> Input

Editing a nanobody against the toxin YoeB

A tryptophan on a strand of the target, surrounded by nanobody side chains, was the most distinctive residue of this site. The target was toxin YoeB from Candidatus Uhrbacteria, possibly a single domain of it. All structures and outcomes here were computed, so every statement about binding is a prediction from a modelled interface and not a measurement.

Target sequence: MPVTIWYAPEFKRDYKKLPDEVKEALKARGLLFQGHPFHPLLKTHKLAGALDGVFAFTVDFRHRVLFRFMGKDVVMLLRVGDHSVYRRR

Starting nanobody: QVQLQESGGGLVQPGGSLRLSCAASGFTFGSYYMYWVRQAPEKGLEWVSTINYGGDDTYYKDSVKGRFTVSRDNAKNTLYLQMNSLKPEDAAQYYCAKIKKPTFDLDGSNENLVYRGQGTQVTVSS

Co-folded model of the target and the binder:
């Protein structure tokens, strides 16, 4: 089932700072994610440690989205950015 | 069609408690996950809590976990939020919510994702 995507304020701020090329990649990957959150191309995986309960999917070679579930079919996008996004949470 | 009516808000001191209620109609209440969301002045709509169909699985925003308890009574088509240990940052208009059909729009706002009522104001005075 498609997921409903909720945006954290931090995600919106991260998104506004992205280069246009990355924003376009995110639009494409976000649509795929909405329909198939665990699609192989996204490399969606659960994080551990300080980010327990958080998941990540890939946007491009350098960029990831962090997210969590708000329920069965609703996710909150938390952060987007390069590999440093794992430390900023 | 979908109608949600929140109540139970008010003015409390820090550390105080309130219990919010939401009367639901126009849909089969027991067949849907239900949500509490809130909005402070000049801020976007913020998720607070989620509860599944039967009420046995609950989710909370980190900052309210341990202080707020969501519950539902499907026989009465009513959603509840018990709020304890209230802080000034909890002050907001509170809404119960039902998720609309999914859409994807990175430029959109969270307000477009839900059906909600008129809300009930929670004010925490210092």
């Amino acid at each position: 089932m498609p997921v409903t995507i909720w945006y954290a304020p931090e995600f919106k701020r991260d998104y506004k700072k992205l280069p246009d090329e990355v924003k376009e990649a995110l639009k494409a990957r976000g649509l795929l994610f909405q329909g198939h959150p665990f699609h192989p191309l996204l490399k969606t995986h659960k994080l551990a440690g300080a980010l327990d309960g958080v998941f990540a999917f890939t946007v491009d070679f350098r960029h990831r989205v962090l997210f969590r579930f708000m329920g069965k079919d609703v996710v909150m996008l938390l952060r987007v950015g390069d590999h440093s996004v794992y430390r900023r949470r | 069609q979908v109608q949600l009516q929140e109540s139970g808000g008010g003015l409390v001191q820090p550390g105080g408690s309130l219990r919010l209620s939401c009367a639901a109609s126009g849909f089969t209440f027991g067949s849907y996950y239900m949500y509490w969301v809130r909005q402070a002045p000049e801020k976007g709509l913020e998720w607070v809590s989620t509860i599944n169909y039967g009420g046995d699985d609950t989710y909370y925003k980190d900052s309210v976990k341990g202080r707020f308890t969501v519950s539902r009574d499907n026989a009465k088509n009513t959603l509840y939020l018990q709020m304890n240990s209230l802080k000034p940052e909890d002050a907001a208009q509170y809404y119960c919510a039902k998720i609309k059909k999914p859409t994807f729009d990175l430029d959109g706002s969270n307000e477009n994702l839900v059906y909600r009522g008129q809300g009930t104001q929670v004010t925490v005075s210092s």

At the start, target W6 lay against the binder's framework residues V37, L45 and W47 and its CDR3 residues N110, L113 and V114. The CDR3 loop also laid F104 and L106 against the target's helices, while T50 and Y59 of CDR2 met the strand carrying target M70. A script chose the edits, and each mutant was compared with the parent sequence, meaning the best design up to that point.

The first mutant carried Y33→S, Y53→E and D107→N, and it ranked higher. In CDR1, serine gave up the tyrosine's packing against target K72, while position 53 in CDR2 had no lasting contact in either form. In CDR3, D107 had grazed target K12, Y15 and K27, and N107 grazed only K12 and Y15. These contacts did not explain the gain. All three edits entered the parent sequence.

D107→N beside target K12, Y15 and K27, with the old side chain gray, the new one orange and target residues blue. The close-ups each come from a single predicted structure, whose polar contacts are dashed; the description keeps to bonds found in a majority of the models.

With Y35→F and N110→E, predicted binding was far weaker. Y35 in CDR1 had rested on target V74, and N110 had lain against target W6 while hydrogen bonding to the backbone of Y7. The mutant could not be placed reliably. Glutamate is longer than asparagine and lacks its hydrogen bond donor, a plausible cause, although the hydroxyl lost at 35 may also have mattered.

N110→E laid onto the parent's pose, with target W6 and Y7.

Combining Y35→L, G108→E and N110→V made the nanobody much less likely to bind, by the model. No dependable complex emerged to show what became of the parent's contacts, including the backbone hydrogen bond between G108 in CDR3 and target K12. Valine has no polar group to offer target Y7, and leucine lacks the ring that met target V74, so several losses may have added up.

> What is needed
Collect the lines of the records that include the string "sequence".

> Output for this exercise
Target sequence: MPVTIWYAPEFKRDYKKLPDEVKEALKARGLLFQGHPFHPLLKTHKLAGALDGVFAFTVDFRHRVLFRFMGKDVVMLLRVGDHSVYRRR
At the start, target W6 lay against the binder's framework residues V37, L45 and W47 and its CDR3 residues N110, L113 and V114. The CDR3 loop also laid F104 and L106 against the target's helices, while T50 and Y59 of CDR2 met the strand carrying target M70. A script chose the edits, and each mutant was compared with the parent sequence, meaning the best design up to that point.
The first mutant carried Y33→S, Y53→E and D107→N, and it ranked higher. In CDR1, serine gave up the tyrosine's packing against target K72, while position 53 in CDR2 had no lasting contact in either form. In CDR3, D107 had grazed target K12, Y15 and K27, and N107 grazed only K12 and Y15. These contacts did not explain the gain. All three edits entered the parent sequence.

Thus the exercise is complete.